As the head of Safety at HIS, you would probably expect me to say that, but that’s why it is great to also see that MSPs at Holyrood are today debating the progress made since the Safety programme launched nine years ago.
So this is a perfect chance to reflect on what has been achieved, thank the staff who are making it happen, but also, and crucially, to ensure we are looking to the future and redoubling our efforts to make care as safe as it possibly can be.
In Scotland, we can now say we’ve reduced the number of deaths you would expect to see in our hospitals through improvements in areas such as the early identification and management of Sepsis, reducing hospital associated infections and improved surgical care.
The safety programme is helping to reduce the number of harms caused by medicines and the work within mental health has helped to bring about examples where the rates of violence and self-harm and the use of restraint in many wards has reduced substantially. The programme is also improving outcomes in maternity, neonatal and paediatric care for women, babies and children by focusing on providing safe, high quality care.
These examples are practical demonstrations of better care and improved outcomes.
While HIS oversees the programme, the real achievements are being delivered by those within the service, such as doctors, nurses, midwifes, dentists, managers, pharmacists, and care home staff – who provide safe and high quality care on a day to day basis, wherever you may access healthcare.
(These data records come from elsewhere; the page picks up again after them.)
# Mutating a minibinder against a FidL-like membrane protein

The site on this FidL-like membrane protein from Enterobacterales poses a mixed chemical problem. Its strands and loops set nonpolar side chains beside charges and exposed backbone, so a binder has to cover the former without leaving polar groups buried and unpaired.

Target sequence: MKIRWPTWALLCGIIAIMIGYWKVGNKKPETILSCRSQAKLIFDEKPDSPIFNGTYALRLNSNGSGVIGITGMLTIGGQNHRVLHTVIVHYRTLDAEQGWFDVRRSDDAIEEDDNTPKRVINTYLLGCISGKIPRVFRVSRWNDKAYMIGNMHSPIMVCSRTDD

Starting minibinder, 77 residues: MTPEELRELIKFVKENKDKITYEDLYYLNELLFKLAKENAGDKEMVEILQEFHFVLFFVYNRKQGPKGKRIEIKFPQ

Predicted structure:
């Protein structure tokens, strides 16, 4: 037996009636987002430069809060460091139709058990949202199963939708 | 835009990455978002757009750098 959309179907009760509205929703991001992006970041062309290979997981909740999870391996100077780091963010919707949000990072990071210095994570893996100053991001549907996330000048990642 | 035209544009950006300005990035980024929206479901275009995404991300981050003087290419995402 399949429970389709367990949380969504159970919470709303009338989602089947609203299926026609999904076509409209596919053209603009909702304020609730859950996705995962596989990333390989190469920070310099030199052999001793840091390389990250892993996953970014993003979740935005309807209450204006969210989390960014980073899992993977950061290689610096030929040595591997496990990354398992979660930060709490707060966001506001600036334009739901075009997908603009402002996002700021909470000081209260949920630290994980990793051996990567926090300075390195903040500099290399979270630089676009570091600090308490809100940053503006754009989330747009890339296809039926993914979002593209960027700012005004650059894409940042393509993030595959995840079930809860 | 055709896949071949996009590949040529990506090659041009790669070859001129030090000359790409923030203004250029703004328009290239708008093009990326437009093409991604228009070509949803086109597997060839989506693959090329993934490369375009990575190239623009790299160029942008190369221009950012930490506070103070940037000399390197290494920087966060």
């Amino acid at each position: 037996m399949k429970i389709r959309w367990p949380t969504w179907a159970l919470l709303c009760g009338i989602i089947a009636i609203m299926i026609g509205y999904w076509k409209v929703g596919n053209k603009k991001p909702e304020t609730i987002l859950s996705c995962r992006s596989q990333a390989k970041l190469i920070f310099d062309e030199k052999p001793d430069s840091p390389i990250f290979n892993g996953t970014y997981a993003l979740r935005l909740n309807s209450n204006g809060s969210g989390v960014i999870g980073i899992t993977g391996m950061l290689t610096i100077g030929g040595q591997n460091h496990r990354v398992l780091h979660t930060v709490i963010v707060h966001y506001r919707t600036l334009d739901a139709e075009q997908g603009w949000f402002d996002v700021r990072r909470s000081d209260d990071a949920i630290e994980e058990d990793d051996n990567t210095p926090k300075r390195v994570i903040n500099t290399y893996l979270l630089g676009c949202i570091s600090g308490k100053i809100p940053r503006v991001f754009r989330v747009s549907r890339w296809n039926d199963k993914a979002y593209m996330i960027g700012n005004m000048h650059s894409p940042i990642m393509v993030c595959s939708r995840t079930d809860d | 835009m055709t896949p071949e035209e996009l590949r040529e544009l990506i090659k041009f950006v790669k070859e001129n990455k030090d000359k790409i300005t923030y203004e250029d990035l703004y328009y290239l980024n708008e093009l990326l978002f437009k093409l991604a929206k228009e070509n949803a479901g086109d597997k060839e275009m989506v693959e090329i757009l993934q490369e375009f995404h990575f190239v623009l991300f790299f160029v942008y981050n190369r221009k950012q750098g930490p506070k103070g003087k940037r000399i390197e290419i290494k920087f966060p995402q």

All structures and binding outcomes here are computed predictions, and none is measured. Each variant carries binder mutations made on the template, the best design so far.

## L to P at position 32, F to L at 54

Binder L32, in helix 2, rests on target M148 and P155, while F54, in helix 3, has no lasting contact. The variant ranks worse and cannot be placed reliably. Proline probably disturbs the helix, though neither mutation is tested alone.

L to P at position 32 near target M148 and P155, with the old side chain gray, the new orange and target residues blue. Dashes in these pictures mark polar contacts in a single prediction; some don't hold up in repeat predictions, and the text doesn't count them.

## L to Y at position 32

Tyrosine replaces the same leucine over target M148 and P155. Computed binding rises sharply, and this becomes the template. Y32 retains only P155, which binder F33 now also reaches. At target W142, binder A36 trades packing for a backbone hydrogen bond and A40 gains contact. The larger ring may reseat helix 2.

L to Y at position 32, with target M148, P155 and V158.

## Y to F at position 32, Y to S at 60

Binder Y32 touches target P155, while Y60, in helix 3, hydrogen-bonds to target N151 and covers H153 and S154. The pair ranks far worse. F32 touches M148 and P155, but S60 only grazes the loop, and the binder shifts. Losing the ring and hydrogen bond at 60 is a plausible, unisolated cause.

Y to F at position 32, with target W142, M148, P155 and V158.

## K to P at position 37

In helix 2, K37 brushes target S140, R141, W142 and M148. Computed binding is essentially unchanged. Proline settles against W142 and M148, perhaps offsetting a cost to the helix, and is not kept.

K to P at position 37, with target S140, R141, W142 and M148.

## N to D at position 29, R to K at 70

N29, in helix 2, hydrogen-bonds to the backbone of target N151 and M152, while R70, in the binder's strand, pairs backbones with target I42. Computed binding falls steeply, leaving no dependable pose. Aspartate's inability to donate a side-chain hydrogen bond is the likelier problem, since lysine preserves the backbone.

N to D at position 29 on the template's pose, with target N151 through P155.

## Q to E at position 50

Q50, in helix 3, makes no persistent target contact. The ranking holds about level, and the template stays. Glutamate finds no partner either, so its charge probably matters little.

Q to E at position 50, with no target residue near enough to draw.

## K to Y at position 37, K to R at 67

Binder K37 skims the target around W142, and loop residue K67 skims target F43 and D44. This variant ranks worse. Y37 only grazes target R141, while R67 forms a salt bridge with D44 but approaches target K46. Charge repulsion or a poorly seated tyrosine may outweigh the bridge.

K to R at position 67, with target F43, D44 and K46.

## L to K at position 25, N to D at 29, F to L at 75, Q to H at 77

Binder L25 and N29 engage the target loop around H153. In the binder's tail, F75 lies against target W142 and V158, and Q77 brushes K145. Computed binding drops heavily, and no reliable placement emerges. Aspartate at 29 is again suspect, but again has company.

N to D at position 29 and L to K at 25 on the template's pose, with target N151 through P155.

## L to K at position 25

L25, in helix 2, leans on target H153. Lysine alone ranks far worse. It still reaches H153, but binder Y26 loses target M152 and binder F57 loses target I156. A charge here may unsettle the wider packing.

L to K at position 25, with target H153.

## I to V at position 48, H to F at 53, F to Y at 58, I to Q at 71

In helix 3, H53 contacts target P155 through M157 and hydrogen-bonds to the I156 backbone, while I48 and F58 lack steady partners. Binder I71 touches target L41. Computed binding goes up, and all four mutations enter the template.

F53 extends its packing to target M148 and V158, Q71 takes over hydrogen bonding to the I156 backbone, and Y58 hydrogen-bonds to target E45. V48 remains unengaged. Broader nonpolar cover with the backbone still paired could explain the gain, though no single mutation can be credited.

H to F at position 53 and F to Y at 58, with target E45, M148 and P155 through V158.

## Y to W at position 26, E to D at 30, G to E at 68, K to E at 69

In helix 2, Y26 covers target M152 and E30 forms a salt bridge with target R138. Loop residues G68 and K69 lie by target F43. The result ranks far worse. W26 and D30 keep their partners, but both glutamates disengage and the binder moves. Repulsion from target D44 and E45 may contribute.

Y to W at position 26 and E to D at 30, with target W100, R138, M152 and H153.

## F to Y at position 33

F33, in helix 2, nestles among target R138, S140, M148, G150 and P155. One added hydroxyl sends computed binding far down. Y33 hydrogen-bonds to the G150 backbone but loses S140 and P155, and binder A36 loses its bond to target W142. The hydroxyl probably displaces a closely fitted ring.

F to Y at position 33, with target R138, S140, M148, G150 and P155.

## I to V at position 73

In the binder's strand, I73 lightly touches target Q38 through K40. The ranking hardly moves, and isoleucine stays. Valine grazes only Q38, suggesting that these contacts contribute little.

I am sure MSPs will be expressing a similar sentiment on the floor of the Holyrood debating chamber, and that is really great to see.
Of course, we haven’t cracked it – this journey is far from finished and there will always be new challenges and ambitions which the programme will work towards with the help of NHS Boards and Health and Social Care Partnerships to provide better, safer and higher quality care for Scotland.
Again, I am sure today’s debate can make a strong contribution as we look to the future. The very basis of the safety programme is collaboration, and we are always looking to hear good ideas and fresh perspectives.
While it is understandable that Scotland is viewed with envy from across the world and Norway, Denmark, Sweden, Australia, Mexico, Chile, Singapore and Tanzania, just to name a few, are working to emulate our successes in this area, the absolutely wrong path would be to rest on what we have already achieved.
There is much more we can do to make care even safer, and we plan to go on working in partnership wherever we can, to write the next chapter of Scotland’s patient safety journey.